*TASK ITEM*. Print every line below exactly as written, but leave the pictures behind.
SOURCE MATERIAL START
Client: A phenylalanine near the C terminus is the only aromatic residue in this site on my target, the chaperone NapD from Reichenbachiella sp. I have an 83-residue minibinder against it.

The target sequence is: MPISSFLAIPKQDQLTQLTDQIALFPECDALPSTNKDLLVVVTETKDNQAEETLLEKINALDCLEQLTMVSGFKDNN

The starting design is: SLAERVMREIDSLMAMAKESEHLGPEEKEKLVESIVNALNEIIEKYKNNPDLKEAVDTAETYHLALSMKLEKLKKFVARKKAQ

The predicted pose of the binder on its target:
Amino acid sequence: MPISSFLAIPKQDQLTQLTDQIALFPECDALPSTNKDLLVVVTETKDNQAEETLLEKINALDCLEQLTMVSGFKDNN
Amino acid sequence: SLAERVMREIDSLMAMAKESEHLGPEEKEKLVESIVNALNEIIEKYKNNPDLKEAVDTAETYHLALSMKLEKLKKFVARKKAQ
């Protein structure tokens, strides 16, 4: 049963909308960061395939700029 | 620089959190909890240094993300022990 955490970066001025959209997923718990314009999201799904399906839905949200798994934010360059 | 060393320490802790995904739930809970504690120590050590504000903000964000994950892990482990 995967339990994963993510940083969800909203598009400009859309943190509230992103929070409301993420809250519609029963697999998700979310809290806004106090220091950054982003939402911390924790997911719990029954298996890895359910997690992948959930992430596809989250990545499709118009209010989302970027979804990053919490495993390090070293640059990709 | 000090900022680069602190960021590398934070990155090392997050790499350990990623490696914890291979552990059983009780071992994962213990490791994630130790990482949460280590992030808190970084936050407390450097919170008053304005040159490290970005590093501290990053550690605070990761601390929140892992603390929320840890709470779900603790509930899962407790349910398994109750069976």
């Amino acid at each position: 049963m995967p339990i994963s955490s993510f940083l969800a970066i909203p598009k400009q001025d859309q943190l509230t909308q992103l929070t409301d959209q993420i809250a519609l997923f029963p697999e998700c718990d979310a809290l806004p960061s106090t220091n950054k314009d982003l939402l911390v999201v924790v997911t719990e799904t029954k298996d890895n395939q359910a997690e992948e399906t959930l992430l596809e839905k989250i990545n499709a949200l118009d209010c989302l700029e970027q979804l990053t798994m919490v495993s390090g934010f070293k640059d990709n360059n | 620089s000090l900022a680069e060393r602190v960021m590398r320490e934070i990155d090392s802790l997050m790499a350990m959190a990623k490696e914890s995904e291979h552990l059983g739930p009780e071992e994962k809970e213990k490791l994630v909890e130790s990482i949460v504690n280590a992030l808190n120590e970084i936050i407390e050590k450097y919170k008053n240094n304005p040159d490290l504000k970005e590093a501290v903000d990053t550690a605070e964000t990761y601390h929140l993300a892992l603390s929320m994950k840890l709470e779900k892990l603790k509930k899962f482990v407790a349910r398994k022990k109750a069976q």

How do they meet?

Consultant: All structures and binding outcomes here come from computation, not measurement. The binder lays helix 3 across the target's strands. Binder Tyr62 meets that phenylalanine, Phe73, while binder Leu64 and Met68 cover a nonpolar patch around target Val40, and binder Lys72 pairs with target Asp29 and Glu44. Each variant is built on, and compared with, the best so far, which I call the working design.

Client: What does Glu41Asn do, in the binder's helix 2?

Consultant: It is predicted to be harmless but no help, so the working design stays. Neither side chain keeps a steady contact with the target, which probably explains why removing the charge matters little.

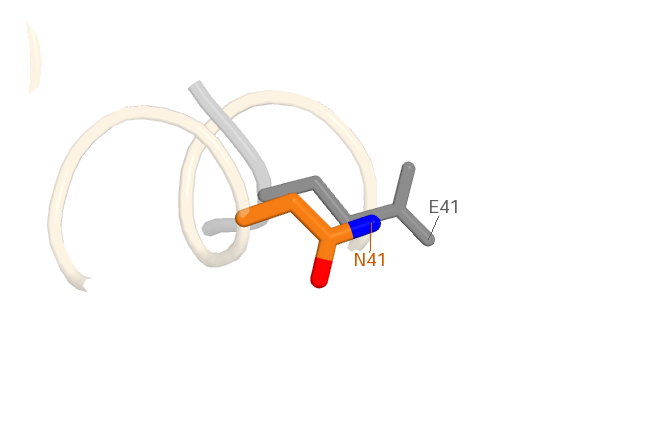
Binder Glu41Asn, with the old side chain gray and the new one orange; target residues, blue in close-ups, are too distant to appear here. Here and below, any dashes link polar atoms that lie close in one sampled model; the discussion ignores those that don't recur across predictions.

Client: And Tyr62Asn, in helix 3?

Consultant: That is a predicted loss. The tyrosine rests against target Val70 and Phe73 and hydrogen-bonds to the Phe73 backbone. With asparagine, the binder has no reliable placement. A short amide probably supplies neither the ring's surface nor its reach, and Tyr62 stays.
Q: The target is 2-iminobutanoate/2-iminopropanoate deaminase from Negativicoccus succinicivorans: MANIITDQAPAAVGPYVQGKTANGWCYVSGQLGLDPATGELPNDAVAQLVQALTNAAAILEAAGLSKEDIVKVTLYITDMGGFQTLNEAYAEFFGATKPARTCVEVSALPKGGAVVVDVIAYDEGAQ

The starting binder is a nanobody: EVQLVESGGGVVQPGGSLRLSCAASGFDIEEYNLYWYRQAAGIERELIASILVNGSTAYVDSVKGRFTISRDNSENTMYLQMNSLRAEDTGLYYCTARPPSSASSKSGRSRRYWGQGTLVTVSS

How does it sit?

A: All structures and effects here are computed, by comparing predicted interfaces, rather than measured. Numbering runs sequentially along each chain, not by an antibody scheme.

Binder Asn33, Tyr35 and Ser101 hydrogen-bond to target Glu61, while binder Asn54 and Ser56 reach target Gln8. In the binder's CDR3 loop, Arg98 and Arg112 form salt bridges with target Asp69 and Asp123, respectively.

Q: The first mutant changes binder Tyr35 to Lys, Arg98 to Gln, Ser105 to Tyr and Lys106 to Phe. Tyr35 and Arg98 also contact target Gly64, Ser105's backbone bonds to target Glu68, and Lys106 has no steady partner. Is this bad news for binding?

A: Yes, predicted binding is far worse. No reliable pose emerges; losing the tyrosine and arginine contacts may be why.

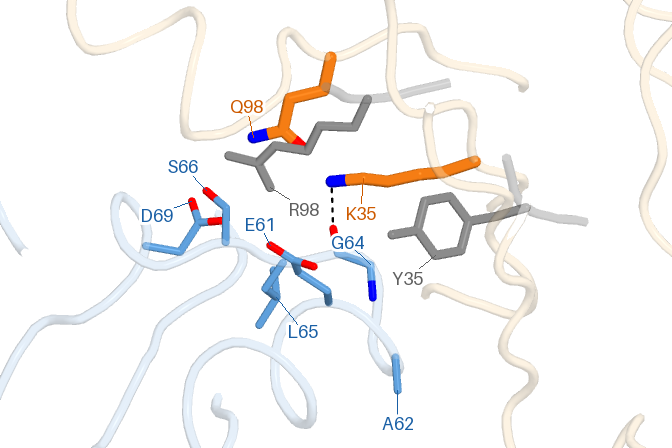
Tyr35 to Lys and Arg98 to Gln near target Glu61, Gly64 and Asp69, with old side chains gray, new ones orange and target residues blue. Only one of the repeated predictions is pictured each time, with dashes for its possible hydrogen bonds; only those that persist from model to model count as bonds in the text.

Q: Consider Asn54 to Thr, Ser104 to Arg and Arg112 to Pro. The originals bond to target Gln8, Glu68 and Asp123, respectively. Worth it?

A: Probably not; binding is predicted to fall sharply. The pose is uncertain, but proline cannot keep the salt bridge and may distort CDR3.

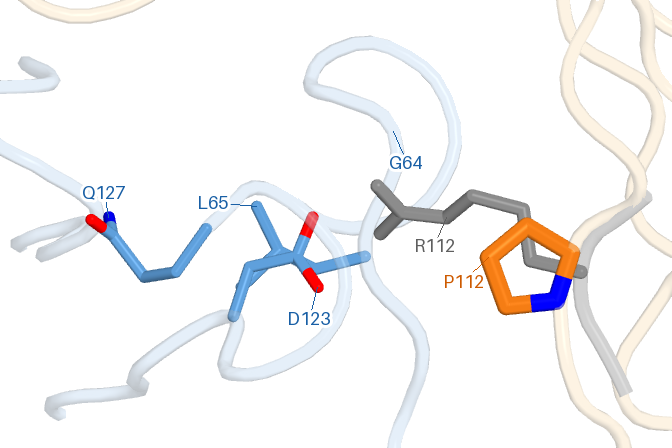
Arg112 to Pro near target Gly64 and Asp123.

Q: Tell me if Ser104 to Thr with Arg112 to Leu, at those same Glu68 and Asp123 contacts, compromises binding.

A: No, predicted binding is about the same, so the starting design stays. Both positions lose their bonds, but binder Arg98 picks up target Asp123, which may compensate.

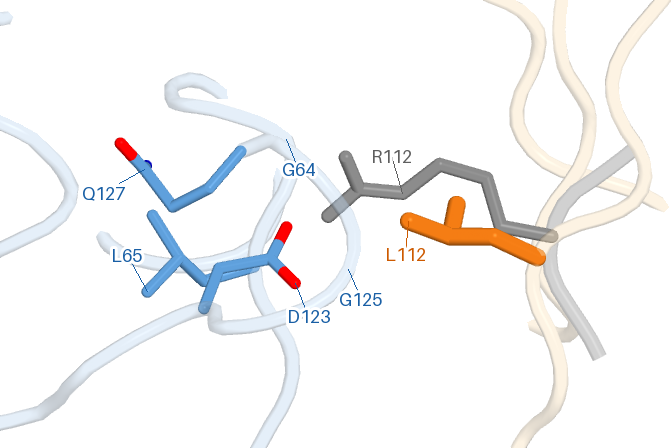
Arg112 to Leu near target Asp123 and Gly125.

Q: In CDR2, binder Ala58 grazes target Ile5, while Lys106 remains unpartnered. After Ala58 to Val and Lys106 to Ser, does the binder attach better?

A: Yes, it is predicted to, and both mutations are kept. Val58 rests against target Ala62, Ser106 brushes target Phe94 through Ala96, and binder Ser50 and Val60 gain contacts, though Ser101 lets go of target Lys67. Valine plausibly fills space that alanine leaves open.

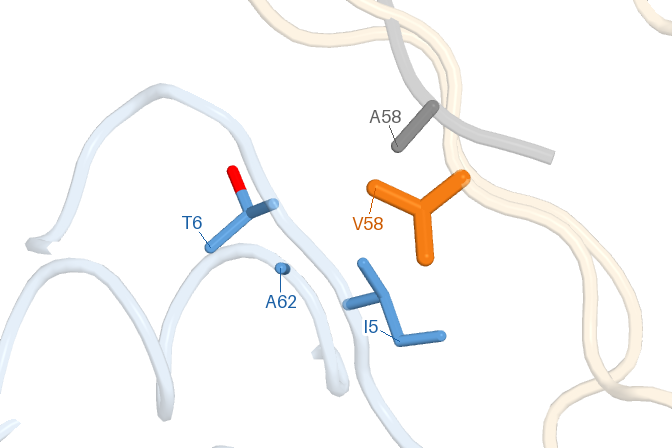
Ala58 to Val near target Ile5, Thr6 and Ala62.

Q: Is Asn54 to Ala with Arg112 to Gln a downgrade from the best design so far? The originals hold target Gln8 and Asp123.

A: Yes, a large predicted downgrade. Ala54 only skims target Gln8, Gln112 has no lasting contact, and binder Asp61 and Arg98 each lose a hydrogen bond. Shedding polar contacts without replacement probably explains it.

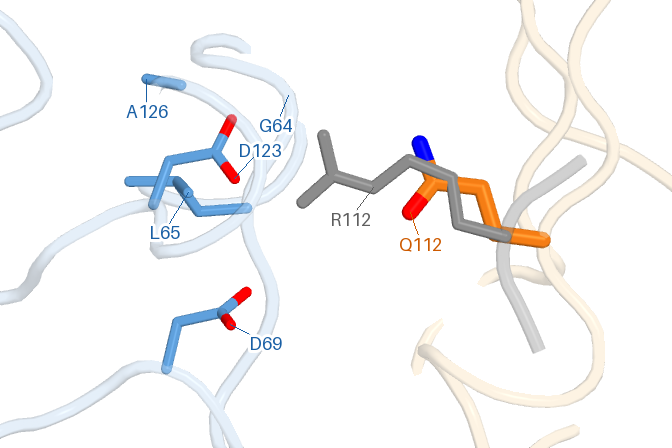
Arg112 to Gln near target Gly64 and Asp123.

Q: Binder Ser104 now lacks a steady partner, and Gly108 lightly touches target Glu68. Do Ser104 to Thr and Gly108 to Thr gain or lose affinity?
SOURCE MATERIAL END
*EXERCISE RESPONSE*.
Client: A phenylalanine near the C terminus is the only aromatic residue in this site on my target, the chaperone NapD from Reichenbachiella sp. I have an 83-residue minibinder against it.

The target sequence is: MPISSFLAIPKQDQLTQLTDQIALFPECDALPSTNKDLLVVVTETKDNQAEETLLEKINALDCLEQLTMVSGFKDNN

The starting design is: SLAERVMREIDSLMAMAKESEHLGPEEKEKLVESIVNALNEIIEKYKNNPDLKEAVDTAETYHLALSMKLEKLKKFVARKKAQ

The predicted pose of the binder on its target:
Amino acid sequence: MPISSFLAIPKQDQLTQLTDQIALFPECDALPSTNKDLLVVVTETKDNQAEETLLEKINALDCLEQLTMVSGFKDNN
Amino acid sequence: SLAERVMREIDSLMAMAKESEHLGPEEKEKLVESIVNALNEIIEKYKNNPDLKEAVDTAETYHLALSMKLEKLKKFVARKKAQ
């Protein structure tokens, strides 16, 4: 049963909308960061395939700029 | 620089959190909890240094993300022990 955490970066001025959209997923718990314009999201799904399906839905949200798994934010360059 | 060393320490802790995904739930809970504690120590050590504000903000964000994950892990482990 995967339990994963993510940083969800909203598009400009859309943190509230992103929070409301993420809250519609029963697999998700979310809290806004106090220091950054982003939402911390924790997911719990029954298996890895359910997690992948959930992430596809989250990545499709118009209010989302970027979804990053919490495993390090070293640059990709 | 000090900022680069602190960021590398934070990155090392997050790499350990990623490696914890291979552990059983009780071992994962213990490791994630130790990482949460280590992030808190970084936050407390450097919170008053304005040159490290970005590093501290990053550690605070990761601390929140892992603390929320840890709470779900603790509930899962407790349910398994109750069976």
């Amino acid at each position: 049963m995967p339990i994963s955490s993510f940083l969800a970066i909203p598009k400009q001025d859309q943190l509230t909308q992103l929070t409301d959209q993420i809250a519609l997923f029963p697999e998700c718990d979310a809290l806004p960061s106090t220091n950054k314009d982003l939402l911390v999201v924790v997911t719990e799904t029954k298996d890895n395939q359910a997690e992948e399906t959930l992430l596809e839905k989250i990545n499709a949200l118009d209010c989302l700029e970027q979804l990053t798994m919490v495993s390090g934010f070293k640059d990709n360059n | 620089s000090l900022a680069e060393r602190v960021m590398r320490e934070i990155d090392s802790l997050m790499a350990m959190a990623k490696e914890s995904e291979h552990l059983g739930p009780e071992e994962k809970e213990k490791l994630v909890e130790s990482i949460v504690n280590a992030l808190n120590e970084i936050i407390e050590k450097y919170k008053n240094n304005p040159d490290l504000k970005e590093a501290v903000d990053t550690a605070e964000t990761y601390h929140l993300a892992l603390s929320m994950k840890l709470e779900k892990l603790k509930k899962f482990v407790a349910r398994k022990k109750a069976q």

How do they meet?

Consultant: All structures and binding outcomes here come from computation, not measurement. The binder lays helix 3 across the target's strands. Binder Tyr62 meets that phenylalanine, Phe73, while binder Leu64 and Met68 cover a nonpolar patch around target Val40, and binder Lys72 pairs with target Asp29 and Glu44. Each variant is built on, and compared with, the best so far, which I call the working design.

Client: What does Glu41Asn do, in the binder's helix 2?

Consultant: It is predicted to be harmless but no help, so the working design stays. Neither side chain keeps a steady contact with the target, which probably explains why removing the charge matters little.

Binder Glu41Asn, with the old side chain gray and the new one orange; target residues, blue in close-ups, are too distant to appear here. Here and below, any dashes link polar atoms that lie close in one sampled model; the discussion ignores those that don't recur across predictions.

Client: And Tyr62Asn, in helix 3?

Consultant: That is a predicted loss. The tyrosine rests against target Val70 and Phe73 and hydrogen-bonds to the Phe73 backbone. With asparagine, the binder has no reliable placement. A short amide probably supplies neither the ring's surface nor its reach, and Tyr62 stays.
Q: The target is 2-iminobutanoate/2-iminopropanoate deaminase from Negativicoccus succinicivorans: MANIITDQAPAAVGPYVQGKTANGWCYVSGQLGLDPATGELPNDAVAQLVQALTNAAAILEAAGLSKEDIVKVTLYITDMGGFQTLNEAYAEFFGATKPARTCVEVSALPKGGAVVVDVIAYDEGAQ

The starting binder is a nanobody: EVQLVESGGGVVQPGGSLRLSCAASGFDIEEYNLYWYRQAAGIERELIASILVNGSTAYVDSVKGRFTISRDNSENTMYLQMNSLRAEDTGLYYCTARPPSSASSKSGRSRRYWGQGTLVTVSS

How does it sit?

A: All structures and effects here are computed, by comparing predicted interfaces, rather than measured. Numbering runs sequentially along each chain, not by an antibody scheme.

Binder Asn33, Tyr35 and Ser101 hydrogen-bond to target Glu61, while binder Asn54 and Ser56 reach target Gln8. In the binder's CDR3 loop, Arg98 and Arg112 form salt bridges with target Asp69 and Asp123, respectively.

Q: The first mutant changes binder Tyr35 to Lys, Arg98 to Gln, Ser105 to Tyr and Lys106 to Phe. Tyr35 and Arg98 also contact target Gly64, Ser105's backbone bonds to target Glu68, and Lys106 has no steady partner. Is this bad news for binding?

A: Yes, predicted binding is far worse. No reliable pose emerges; losing the tyrosine and arginine contacts may be why.

Tyr35 to Lys and Arg98 to Gln near target Glu61, Gly64 and Asp69, with old side chains gray, new ones orange and target residues blue. Only one of the repeated predictions is pictured each time, with dashes for its possible hydrogen bonds; only those that persist from model to model count as bonds in the text.

Q: Consider Asn54 to Thr, Ser104 to Arg and Arg112 to Pro. The originals bond to target Gln8, Glu68 and Asp123, respectively. Worth it?

A: Probably not; binding is predicted to fall sharply. The pose is uncertain, but proline cannot keep the salt bridge and may distort CDR3.

Arg112 to Pro near target Gly64 and Asp123.

Q: Tell me if Ser104 to Thr with Arg112 to Leu, at those same Glu68 and Asp123 contacts, compromises binding.

A: No, predicted binding is about the same, so the starting design stays. Both positions lose their bonds, but binder Arg98 picks up target Asp123, which may compensate.

Arg112 to Leu near target Asp123 and Gly125.

Q: In CDR2, binder Ala58 grazes target Ile5, while Lys106 remains unpartnered. After Ala58 to Val and Lys106 to Ser, does the binder attach better?

A: Yes, it is predicted to, and both mutations are kept. Val58 rests against target Ala62, Ser106 brushes target Phe94 through Ala96, and binder Ser50 and Val60 gain contacts, though Ser101 lets go of target Lys67. Valine plausibly fills space that alanine leaves open.

Ala58 to Val near target Ile5, Thr6 and Ala62.

Q: Is Asn54 to Ala with Arg112 to Gln a downgrade from the best design so far? The originals hold target Gln8 and Asp123.

A: Yes, a large predicted downgrade. Ala54 only skims target Gln8, Gln112 has no lasting contact, and binder Asp61 and Arg98 each lose a hydrogen bond. Shedding polar contacts without replacement probably explains it.

Arg112 to Gln near target Gly64 and Asp123.

Q: Binder Ser104 now lacks a steady partner, and Gly108 lightly touches target Glu68. Do Ser104 to Thr and Gly108 to Thr gain or lose affinity?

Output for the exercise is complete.